Belafonte became the first Black person to win an Emmy Award in 1960 for outstanding performance in a variety or musical program. “The Tonight Show” was the first late-night TV show hosted by a Black person when Belafonte served as a guest host amid nationwide civil rights protests in 1968. He welcomed Martin Luther King, Jr. and Bobby Kennedy as guests to the show.

“When Dr. King called me in the first instance, I think he reached out for me because he needed to reach out to a much broader constituency than he had been serving,” Belafonte once said of his first meeting with King, PEOPLE reports. “He said, ‘You know, I don’t know all that will be… I don’t know where this goes. All I do know is that I am compelled to go with it… At the end I told him, ‘I make the commitment, I’m in. I have no idea where this will go either, but I will stay the course no matter what.”

Belafonte became a UNICEF Goodwill Ambassador in 1987, and received endless accolades throughout his life such as a National Medal of the Arts from President Bill Clinton in 1994, a Recording Academy’s Lifetime Achievement Award, the Bishop John T. Walker Distinguished Humanitarian Service Award, a Lifetime Achievement Grammy from the Recording Academy in 2000.  

As PEOPLE reports, Belafonte received honorary degrees from Spelman College, City University of New York, Tufts University, Brandeis University, Long Island University, Bard College, and Columbia University.

The Rock and Roll Hall of Fame inducted Belafonte into the category of Early Influence last year. At the time of his joining, he was the oldest living member of the organization.

According to THR, Belafonte once shared a valuable piece of advice that his mother gave him when he was 5. 

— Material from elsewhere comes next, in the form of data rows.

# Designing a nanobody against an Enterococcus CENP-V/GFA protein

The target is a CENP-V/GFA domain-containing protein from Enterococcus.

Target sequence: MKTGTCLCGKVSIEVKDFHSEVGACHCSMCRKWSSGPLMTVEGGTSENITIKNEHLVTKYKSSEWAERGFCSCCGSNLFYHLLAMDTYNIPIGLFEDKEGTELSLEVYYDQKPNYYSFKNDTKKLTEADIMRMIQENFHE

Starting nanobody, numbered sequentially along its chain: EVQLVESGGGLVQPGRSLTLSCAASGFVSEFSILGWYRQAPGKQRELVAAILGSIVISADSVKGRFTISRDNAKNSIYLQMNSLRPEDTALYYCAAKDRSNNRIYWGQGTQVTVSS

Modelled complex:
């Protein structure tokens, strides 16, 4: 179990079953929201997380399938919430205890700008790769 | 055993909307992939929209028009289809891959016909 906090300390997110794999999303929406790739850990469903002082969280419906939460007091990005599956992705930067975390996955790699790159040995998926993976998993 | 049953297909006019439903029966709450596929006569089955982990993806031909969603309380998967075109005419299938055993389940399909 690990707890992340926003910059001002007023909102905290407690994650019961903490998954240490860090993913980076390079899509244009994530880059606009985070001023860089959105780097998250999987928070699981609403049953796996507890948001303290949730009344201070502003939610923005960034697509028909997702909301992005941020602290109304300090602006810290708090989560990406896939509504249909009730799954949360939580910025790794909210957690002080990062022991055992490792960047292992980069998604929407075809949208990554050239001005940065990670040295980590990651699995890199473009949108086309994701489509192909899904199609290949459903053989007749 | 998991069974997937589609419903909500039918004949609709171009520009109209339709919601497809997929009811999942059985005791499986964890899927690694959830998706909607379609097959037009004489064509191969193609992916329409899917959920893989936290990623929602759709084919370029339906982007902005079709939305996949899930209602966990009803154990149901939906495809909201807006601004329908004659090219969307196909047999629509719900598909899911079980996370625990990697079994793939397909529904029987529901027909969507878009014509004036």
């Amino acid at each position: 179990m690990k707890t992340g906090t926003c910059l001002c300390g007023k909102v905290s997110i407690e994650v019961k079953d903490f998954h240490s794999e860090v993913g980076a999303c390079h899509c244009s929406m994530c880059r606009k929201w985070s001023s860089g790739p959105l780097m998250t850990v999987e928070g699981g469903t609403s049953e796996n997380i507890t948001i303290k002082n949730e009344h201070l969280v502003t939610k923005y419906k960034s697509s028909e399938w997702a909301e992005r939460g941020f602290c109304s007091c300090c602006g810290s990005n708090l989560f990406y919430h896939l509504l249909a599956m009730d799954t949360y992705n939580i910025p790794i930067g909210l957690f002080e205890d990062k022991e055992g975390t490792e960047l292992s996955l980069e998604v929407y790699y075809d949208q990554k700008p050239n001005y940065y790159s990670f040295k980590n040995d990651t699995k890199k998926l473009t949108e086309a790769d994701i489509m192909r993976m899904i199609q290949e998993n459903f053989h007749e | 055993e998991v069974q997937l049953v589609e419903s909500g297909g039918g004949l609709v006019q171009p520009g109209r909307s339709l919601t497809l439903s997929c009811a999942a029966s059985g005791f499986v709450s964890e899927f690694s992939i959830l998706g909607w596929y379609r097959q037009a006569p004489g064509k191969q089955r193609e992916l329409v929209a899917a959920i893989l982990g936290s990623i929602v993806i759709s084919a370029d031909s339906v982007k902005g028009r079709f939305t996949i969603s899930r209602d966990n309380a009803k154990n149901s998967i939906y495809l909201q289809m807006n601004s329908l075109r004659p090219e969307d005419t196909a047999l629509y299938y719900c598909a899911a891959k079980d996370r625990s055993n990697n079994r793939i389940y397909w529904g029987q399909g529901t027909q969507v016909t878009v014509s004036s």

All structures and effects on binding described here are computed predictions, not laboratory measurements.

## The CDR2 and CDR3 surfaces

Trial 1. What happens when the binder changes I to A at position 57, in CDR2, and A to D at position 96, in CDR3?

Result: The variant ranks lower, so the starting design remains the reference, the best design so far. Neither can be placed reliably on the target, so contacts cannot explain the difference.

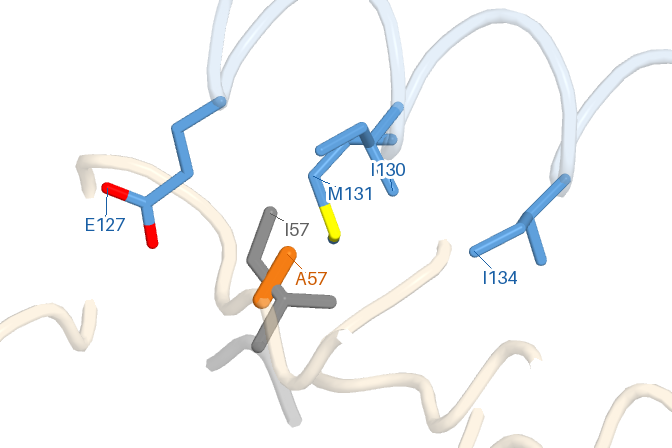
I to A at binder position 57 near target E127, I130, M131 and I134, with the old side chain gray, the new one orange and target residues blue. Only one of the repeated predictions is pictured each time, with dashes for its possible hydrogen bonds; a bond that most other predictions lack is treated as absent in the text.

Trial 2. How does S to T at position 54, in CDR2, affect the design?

“She was tenacious about her dignity not being crushed,” he told NPR. “And one day she said to me — she was talking about coming back from the day when she couldn’t find work — fighting back tears, she said, ‘Don’t ever let injustice go by unchallenged.’ And that really became a deep part of my life’s DNA. A lot of people say to me, ‘When as an artist did you decide to become an activist?’ I say to them, ‘I was long an activist before I became an artist.’ ”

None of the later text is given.